*** Begin section ***

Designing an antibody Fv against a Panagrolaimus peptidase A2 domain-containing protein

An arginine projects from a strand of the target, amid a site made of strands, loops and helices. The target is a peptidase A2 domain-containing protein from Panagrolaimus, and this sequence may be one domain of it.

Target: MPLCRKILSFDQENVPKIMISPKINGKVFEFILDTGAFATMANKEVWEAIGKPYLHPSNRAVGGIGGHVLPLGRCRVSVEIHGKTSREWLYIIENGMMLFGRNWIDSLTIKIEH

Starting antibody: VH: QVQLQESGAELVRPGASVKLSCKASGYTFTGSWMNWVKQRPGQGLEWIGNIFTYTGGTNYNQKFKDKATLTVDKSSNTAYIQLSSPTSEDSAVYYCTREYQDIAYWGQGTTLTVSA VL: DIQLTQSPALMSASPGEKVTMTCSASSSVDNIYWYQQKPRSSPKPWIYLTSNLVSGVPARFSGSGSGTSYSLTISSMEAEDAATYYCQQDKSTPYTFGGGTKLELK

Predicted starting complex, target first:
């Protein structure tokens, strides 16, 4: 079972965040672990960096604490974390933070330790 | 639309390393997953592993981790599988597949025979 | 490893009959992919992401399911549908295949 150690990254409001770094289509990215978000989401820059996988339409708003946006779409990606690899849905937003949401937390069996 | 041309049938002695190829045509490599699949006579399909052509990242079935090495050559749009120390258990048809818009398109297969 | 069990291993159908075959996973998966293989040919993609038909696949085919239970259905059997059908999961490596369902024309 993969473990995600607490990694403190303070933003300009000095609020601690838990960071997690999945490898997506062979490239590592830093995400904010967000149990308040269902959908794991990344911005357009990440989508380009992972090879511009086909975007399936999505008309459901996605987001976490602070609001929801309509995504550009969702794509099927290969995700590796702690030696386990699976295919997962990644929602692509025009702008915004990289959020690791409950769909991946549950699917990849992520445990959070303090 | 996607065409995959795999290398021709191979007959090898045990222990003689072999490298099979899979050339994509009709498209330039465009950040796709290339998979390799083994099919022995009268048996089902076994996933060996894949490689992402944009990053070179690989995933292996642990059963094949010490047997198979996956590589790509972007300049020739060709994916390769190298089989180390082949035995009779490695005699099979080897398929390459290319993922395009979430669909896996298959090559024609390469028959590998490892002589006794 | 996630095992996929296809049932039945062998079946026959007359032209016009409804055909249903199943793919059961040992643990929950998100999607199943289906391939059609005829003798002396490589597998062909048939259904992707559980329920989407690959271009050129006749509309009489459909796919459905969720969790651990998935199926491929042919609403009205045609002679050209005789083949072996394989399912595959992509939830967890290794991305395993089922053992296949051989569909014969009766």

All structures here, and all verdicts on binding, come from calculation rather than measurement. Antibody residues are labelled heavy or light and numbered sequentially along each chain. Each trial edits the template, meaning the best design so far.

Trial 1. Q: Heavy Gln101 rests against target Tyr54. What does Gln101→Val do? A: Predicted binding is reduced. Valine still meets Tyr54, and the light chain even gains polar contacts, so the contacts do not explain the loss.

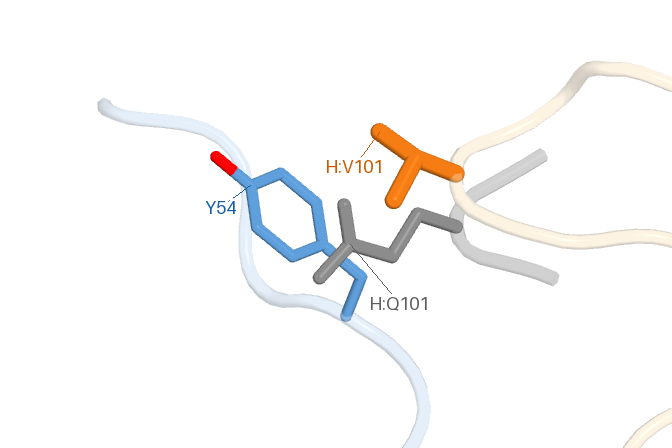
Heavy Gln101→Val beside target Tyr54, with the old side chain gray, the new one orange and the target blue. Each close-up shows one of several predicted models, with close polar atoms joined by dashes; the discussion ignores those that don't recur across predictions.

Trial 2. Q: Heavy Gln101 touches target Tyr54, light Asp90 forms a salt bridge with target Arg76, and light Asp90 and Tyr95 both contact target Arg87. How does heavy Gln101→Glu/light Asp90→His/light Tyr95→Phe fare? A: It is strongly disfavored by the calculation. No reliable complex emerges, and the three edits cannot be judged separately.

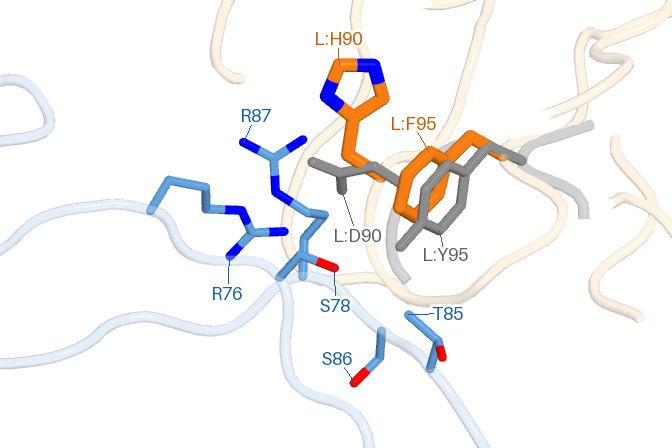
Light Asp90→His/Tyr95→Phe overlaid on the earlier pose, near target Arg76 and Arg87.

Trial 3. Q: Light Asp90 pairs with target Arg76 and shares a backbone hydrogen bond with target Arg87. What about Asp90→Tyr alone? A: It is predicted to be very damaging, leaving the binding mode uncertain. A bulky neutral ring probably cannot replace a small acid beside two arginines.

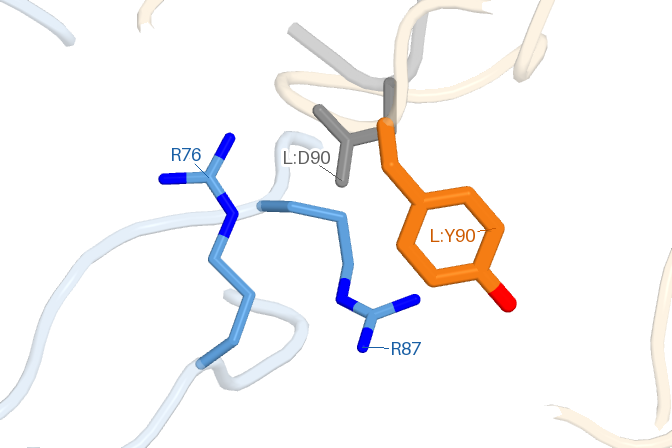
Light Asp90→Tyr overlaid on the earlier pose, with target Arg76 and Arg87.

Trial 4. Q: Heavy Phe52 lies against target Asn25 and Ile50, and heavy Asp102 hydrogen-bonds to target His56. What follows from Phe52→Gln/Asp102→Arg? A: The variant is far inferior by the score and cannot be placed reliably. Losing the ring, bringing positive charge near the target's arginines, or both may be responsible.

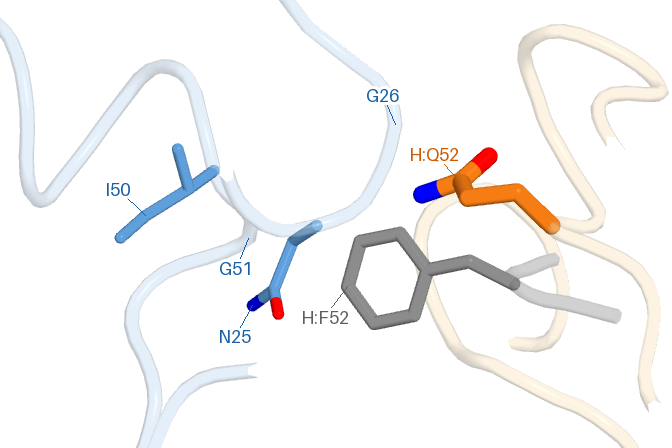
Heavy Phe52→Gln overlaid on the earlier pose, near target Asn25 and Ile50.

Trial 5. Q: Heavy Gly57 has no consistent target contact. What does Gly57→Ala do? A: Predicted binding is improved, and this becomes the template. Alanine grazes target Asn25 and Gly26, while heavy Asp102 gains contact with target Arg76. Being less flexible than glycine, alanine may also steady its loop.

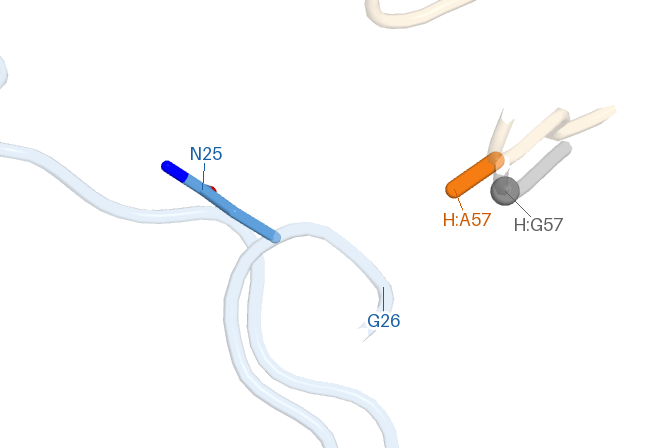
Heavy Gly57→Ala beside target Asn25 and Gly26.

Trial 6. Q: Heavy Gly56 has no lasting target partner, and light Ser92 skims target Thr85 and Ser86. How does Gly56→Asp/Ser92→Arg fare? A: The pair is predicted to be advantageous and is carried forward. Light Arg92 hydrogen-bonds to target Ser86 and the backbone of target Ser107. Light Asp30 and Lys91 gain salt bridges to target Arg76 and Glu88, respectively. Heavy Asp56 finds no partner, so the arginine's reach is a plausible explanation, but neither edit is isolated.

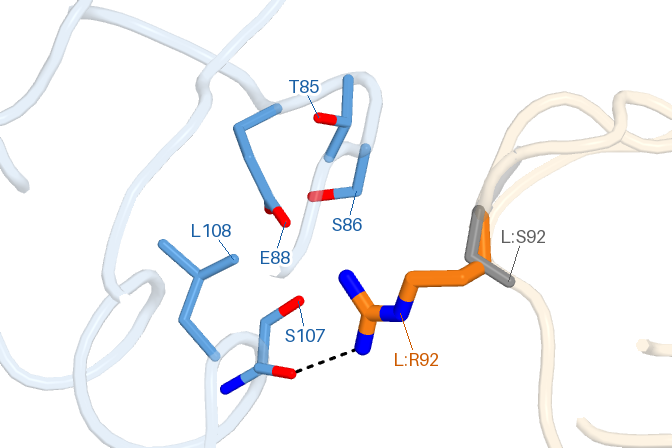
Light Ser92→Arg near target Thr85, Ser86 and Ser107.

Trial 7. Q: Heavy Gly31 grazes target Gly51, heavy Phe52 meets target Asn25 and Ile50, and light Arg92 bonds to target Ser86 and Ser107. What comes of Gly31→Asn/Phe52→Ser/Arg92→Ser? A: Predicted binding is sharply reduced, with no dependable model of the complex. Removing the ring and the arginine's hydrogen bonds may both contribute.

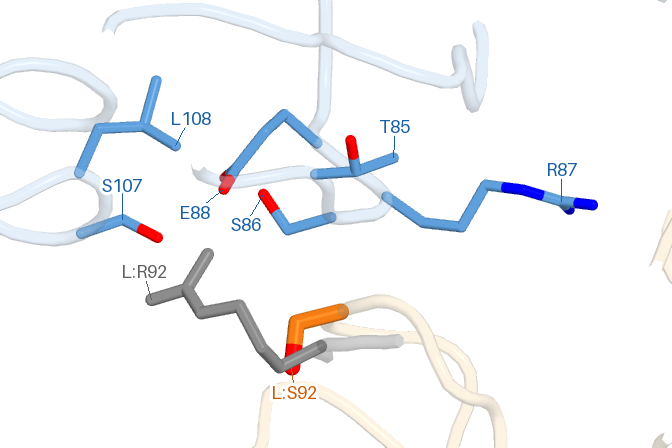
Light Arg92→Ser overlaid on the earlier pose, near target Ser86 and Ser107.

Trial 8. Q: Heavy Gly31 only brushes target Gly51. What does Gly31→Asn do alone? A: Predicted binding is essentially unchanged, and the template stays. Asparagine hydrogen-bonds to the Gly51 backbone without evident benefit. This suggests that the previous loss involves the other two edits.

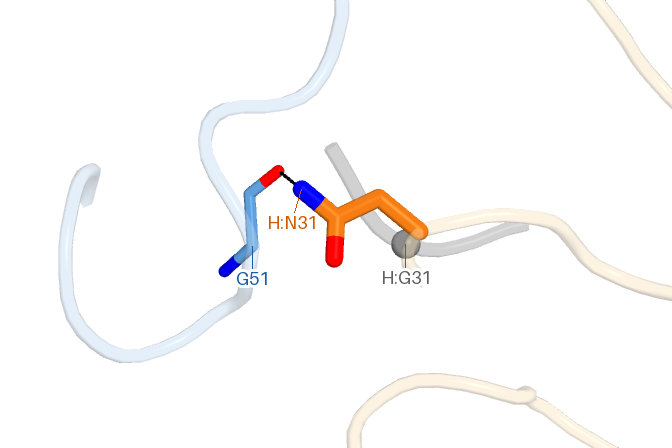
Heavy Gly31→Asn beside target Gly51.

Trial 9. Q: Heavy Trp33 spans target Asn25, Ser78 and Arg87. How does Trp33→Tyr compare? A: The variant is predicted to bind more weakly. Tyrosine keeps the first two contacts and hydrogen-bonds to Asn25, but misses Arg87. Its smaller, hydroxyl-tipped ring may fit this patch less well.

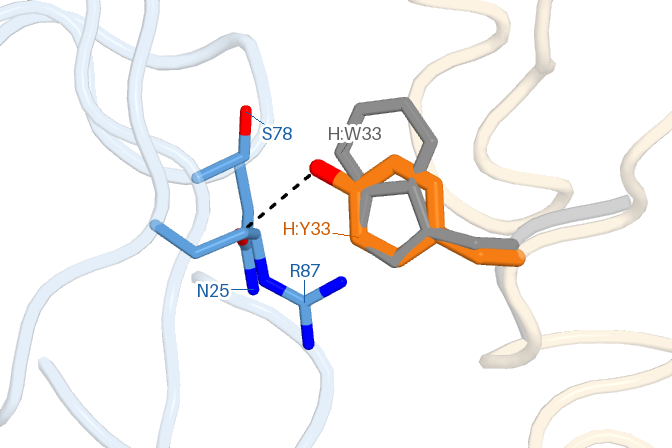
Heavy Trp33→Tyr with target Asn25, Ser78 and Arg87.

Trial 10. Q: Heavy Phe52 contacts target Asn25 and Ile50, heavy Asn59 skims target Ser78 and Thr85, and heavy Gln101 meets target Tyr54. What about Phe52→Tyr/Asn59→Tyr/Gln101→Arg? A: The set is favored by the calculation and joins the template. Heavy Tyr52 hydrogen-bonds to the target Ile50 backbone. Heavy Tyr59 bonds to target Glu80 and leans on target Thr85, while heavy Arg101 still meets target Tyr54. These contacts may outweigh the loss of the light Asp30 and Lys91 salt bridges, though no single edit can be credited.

*** End section ***
*** Begin section ***

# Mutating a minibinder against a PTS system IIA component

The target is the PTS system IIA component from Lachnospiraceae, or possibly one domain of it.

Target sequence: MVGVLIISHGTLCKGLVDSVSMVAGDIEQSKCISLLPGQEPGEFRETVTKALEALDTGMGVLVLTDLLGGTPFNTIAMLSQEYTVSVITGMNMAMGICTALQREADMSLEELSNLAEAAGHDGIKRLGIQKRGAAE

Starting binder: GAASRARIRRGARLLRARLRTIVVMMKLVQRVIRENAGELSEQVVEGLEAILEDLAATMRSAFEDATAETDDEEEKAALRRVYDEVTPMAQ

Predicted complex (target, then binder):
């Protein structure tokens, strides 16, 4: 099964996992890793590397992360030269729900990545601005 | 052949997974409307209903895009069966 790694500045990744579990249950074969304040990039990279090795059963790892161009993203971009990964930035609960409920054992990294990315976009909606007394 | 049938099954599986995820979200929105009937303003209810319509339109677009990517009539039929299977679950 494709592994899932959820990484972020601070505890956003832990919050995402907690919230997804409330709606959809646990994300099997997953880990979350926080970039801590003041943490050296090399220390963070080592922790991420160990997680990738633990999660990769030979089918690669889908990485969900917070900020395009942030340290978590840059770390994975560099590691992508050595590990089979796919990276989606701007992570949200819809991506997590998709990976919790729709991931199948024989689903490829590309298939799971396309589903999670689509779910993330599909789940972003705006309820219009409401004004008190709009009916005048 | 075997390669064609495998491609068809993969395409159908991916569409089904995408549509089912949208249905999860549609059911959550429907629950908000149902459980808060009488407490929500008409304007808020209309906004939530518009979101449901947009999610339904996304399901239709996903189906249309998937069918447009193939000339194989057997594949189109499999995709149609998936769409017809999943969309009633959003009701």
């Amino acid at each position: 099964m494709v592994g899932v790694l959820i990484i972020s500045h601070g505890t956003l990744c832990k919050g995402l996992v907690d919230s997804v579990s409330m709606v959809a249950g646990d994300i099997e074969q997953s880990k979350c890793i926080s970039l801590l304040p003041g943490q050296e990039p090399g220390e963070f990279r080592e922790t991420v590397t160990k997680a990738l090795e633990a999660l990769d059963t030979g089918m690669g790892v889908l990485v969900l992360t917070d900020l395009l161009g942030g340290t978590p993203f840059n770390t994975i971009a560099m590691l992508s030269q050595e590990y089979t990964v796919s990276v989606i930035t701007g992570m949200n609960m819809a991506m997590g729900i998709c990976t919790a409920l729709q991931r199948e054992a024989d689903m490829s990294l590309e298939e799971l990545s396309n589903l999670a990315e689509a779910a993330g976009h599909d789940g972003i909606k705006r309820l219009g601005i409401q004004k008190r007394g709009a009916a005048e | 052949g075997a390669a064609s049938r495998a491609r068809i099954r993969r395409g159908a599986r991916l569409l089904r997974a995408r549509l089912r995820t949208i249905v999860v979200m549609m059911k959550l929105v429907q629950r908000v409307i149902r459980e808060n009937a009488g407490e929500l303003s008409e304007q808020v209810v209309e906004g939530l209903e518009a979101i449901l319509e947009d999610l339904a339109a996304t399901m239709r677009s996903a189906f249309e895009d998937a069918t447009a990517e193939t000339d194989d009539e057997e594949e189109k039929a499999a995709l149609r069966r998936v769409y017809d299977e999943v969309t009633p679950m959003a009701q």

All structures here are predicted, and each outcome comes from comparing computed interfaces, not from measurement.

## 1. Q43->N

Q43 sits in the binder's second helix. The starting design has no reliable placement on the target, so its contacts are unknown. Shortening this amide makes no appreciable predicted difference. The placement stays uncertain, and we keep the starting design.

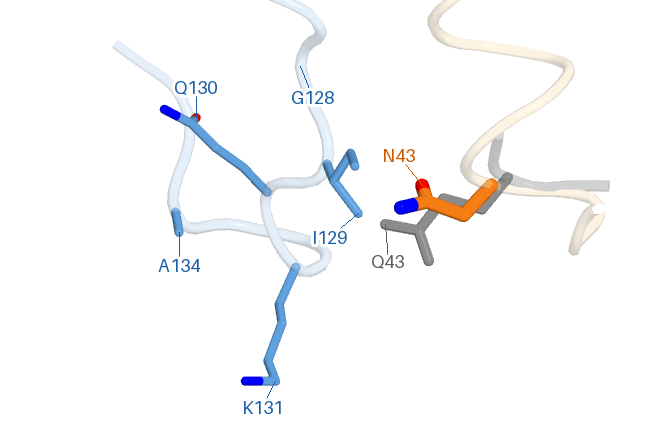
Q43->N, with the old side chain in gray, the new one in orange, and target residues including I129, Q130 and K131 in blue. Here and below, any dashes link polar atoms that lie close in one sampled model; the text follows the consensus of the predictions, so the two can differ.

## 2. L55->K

*** End section ***

● HOW TO COMPLETE THIS TASK
Output only the lines above from the one containing "Trial 3. Q: Light" to the one containing "Heavy Gly57→Ala beside", both included, exactly as written and with no pictures.

● YOUR RESPONSE
Trial 3. Q: Light Asp90 pairs with target Arg76 and shares a backbone hydrogen bond with target Arg87. What about Asp90→Tyr alone? A: It is predicted to be very damaging, leaving the binding mode uncertain. A bulky neutral ring probably cannot replace a small acid beside two arginines.

Light Asp90→Tyr overlaid on the earlier pose, with target Arg76 and Arg87.

Trial 4. Q: Heavy Phe52 lies against target Asn25 and Ile50, and heavy Asp102 hydrogen-bonds to target His56. What follows from Phe52→Gln/Asp102→Arg? A: The variant is far inferior by the score and cannot be placed reliably. Losing the ring, bringing positive charge near the target's arginines, or both may be responsible.

Heavy Phe52→Gln overlaid on the earlier pose, near target Asn25 and Ile50.

Trial 5. Q: Heavy Gly57 has no consistent target contact. What does Gly57→Ala do? A: Predicted binding is improved, and this becomes the template. Alanine grazes target Asn25 and Gly26, while heavy Asp102 gains contact with target Arg76. Being less flexible than glycine, alanine may also steady its loop.

Heavy Gly57→Ala beside target Asn25 and Gly26.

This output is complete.